Mango season, one of the most popular and healthful fruits, begins as summer approaches. Vitamin C, vitamin A, copper, folate, magnesium, potassium, vitamin B6, and vitamin K are abundant in mangoes. They have many health advantages, including as better immunity, blood pressure control, better skin and hair health, better gastrointestinal health, and weight management.
Mangoes are still safe for diabetics to eat, even though their sweetness frequently causes blood sugar increases in persons with the disease. Recently, nutritionist Lovneet Batra posted some useful advice on Instagram to help diabetics enjoy mangos without worrying about raising their blood sugar levels. These are her suggestions:
Portion Control: Don’t eat more than one mango each day. “One medium mango contains about 50 grams of carbs,” Batra clarifies, “so consuming half to one mango daily is safe for blood sugar levels.”

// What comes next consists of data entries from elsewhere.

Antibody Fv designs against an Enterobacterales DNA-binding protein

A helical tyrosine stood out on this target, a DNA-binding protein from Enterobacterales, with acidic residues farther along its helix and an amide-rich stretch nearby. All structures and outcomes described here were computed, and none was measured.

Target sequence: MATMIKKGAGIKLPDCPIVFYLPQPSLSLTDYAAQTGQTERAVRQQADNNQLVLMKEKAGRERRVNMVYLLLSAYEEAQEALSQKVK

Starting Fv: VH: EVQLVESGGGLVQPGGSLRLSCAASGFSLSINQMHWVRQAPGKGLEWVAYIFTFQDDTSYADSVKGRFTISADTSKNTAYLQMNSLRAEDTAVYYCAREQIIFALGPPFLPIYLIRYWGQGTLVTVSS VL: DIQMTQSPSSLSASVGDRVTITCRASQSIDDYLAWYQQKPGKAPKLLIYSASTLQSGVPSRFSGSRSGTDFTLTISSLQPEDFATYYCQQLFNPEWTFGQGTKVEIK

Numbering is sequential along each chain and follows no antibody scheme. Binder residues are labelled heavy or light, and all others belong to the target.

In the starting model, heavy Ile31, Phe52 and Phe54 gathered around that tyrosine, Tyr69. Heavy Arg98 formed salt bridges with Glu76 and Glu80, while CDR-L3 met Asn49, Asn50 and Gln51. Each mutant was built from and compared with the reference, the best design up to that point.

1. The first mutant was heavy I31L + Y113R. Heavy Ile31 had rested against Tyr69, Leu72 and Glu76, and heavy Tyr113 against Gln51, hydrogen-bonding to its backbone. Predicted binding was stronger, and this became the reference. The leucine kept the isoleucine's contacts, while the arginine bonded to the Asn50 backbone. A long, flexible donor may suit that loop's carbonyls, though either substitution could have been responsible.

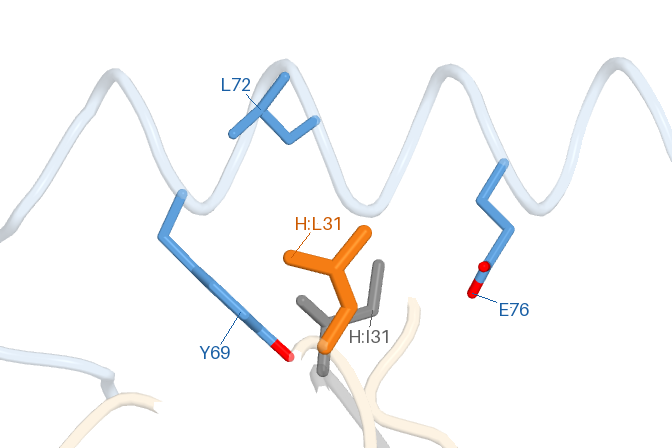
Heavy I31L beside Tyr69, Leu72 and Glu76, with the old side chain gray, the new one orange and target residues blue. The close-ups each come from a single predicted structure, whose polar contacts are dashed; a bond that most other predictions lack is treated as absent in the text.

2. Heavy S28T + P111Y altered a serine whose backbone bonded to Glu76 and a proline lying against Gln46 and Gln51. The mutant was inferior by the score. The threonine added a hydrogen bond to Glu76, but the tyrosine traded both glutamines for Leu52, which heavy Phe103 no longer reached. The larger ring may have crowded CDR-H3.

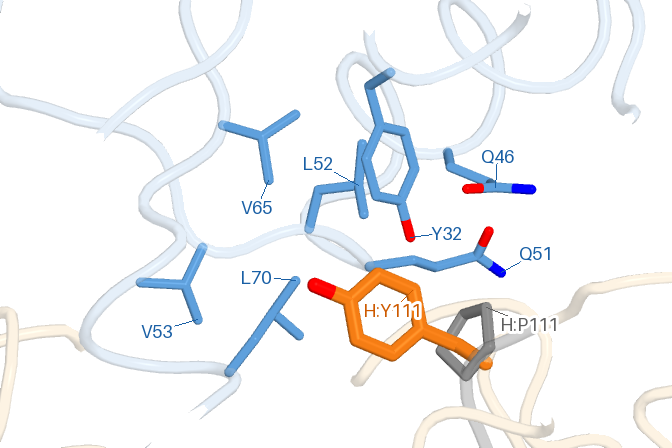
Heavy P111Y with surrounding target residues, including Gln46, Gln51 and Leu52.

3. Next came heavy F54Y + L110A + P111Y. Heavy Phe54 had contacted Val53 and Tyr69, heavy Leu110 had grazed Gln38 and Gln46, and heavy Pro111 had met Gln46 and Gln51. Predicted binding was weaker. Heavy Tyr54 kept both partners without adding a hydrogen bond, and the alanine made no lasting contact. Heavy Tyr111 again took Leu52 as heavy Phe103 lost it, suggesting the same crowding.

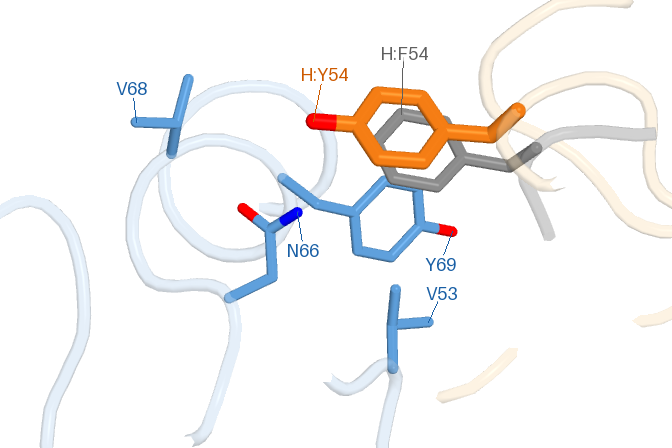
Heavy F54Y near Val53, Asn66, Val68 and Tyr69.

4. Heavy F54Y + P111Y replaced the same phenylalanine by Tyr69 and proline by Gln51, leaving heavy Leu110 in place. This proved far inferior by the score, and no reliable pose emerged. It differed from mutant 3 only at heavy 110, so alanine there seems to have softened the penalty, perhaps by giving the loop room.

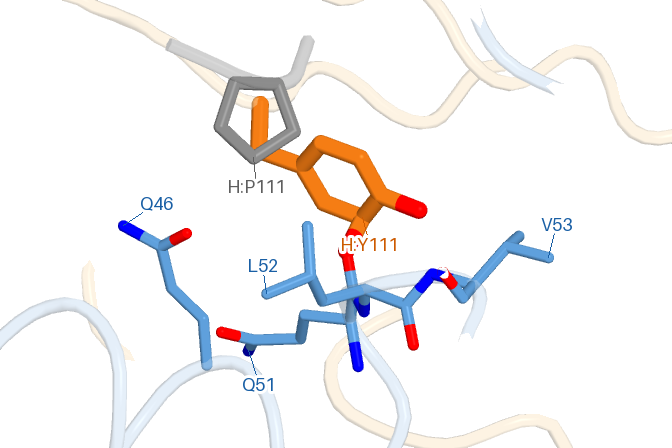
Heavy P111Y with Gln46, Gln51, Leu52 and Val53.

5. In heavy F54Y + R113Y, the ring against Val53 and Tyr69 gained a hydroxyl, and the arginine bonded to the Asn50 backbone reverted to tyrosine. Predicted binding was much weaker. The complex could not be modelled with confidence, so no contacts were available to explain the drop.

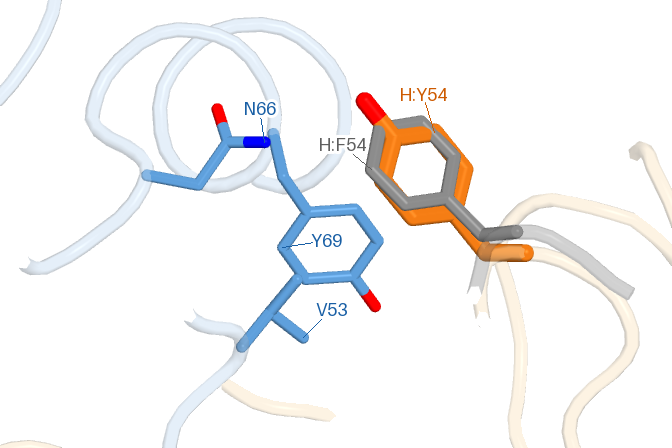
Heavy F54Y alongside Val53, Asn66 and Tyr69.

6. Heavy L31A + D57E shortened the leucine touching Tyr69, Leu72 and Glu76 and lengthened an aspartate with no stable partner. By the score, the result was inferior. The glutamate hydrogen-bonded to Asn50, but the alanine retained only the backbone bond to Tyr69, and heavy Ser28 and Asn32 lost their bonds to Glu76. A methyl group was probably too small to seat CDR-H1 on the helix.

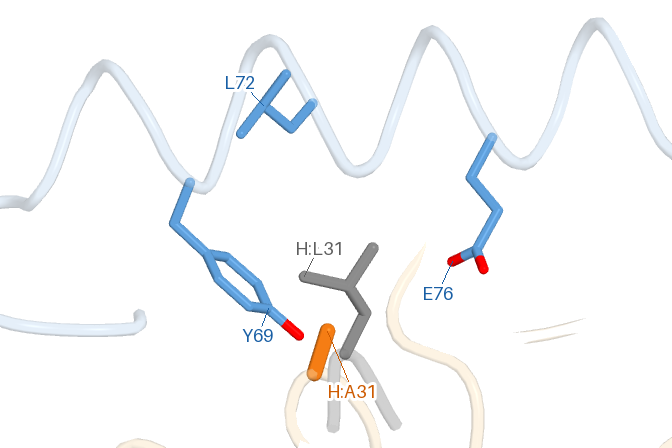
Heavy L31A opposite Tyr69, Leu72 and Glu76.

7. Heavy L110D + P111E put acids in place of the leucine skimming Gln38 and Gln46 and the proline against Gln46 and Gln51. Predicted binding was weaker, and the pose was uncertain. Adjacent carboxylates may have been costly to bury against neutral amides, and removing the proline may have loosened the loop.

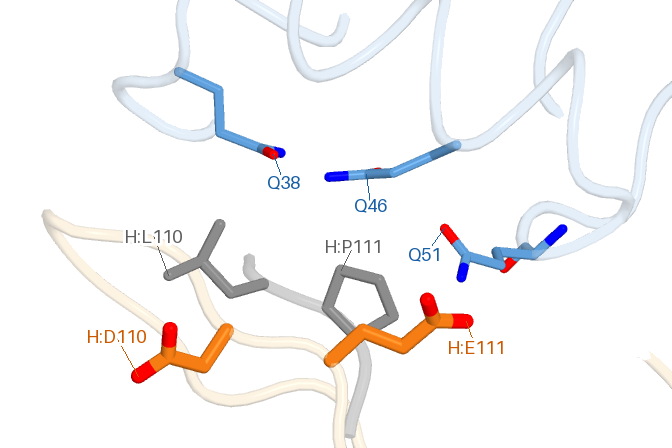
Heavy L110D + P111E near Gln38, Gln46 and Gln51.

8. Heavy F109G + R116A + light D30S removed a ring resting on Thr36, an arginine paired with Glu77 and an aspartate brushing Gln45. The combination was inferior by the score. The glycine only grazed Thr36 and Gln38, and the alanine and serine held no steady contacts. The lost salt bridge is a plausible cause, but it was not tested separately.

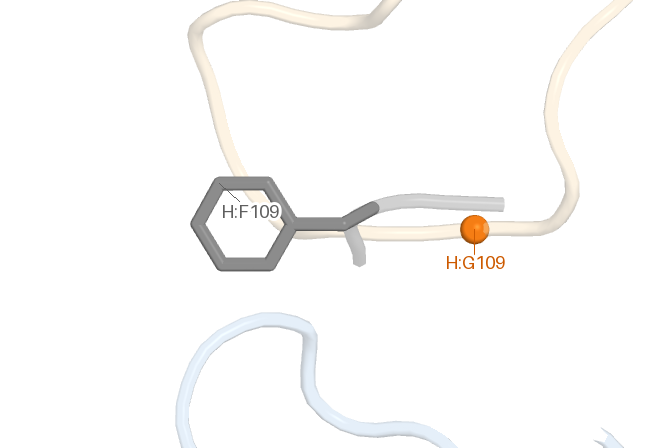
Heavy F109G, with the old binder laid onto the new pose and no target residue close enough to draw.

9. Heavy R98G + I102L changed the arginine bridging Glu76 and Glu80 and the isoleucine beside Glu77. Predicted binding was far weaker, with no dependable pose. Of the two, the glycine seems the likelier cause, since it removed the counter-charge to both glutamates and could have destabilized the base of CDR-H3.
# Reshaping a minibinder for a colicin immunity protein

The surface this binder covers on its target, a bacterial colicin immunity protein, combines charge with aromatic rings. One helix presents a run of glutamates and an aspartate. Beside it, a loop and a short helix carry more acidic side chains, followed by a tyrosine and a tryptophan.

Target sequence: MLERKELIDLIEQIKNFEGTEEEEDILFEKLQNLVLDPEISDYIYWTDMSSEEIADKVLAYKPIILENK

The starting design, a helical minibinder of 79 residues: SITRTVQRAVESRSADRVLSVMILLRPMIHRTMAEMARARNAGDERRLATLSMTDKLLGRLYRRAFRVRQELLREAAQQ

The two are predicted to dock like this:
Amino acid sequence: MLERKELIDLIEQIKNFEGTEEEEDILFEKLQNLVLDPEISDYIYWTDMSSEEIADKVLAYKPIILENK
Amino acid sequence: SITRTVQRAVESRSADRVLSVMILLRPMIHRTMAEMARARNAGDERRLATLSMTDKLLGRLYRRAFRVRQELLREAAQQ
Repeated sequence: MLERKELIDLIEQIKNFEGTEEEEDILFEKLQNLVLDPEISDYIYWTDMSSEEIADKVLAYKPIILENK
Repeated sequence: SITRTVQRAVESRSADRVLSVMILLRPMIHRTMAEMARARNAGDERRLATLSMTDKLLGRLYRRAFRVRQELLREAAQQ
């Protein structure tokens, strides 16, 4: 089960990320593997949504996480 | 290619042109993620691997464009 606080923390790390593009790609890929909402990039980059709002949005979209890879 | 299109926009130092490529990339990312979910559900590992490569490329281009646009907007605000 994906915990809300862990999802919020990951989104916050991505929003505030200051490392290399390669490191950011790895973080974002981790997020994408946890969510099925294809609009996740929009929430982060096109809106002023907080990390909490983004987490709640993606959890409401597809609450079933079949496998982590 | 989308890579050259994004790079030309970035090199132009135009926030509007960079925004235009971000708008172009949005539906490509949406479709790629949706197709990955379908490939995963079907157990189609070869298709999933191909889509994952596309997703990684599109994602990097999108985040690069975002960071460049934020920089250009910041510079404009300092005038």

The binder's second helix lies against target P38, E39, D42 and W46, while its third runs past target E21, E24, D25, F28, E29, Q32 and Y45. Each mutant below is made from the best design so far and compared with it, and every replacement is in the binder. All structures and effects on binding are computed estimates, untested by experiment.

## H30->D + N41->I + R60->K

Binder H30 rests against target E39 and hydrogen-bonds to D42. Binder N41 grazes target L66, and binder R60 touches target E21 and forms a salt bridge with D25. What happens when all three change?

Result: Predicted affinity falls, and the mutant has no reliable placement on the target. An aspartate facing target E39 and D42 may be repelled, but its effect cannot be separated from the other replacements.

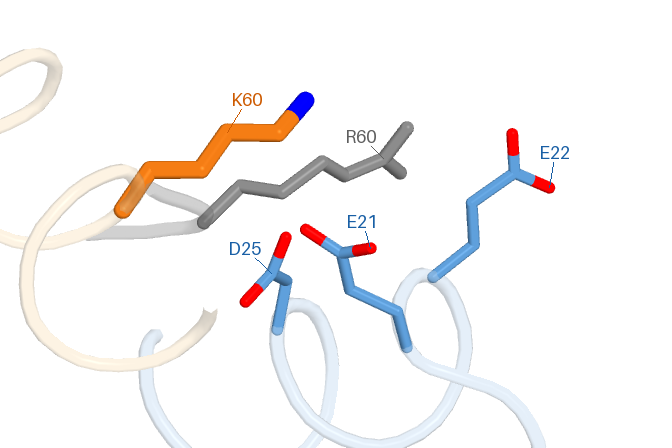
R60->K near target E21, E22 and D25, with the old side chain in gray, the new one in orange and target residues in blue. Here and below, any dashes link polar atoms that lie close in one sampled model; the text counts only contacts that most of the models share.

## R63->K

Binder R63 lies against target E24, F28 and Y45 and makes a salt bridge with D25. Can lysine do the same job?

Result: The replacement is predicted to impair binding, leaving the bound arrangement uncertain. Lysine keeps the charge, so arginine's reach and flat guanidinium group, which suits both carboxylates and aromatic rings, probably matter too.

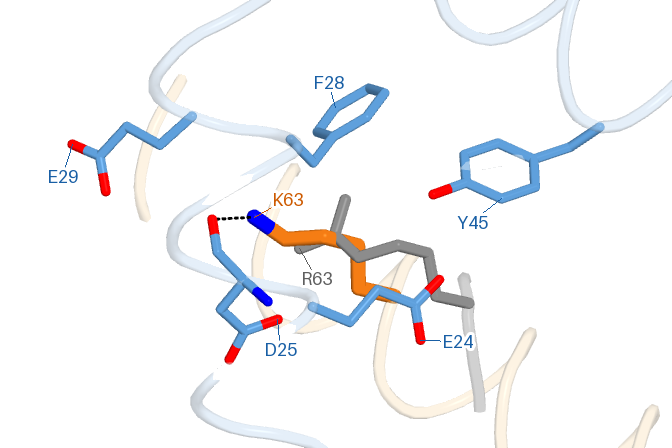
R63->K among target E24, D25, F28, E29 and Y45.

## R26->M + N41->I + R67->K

Balance It Well: To counterbalance the carb and sugar load of mangoes, pair them with fiber and good fats. Before consuming a mango, Batra advises consuming a cup of lemon water infused with soaked chia seeds or a little amount of soaked almonds and walnuts. This mixture lessens the possibility of a glucose surge after eating mangos.
Timing: To keep your blood sugar levels in check, eat mangoes during the best times. Eating them prior to engaging in physical activity, such as going for a walk or working out, can aid in better sugar management.
Eat the Correct Form: Because processed mango juices and smoothies can cause sharp rises in blood sugar, diabetics should only eat mangos in their natural state.
Diabetics can still enjoy the pleasure of mangoes this summer without sacrificing their health if they adhere to these easy instructions. To incorporate this delicious fruit into a diabetic-friendly diet, keep in mind that portion control and attentive eating are essential.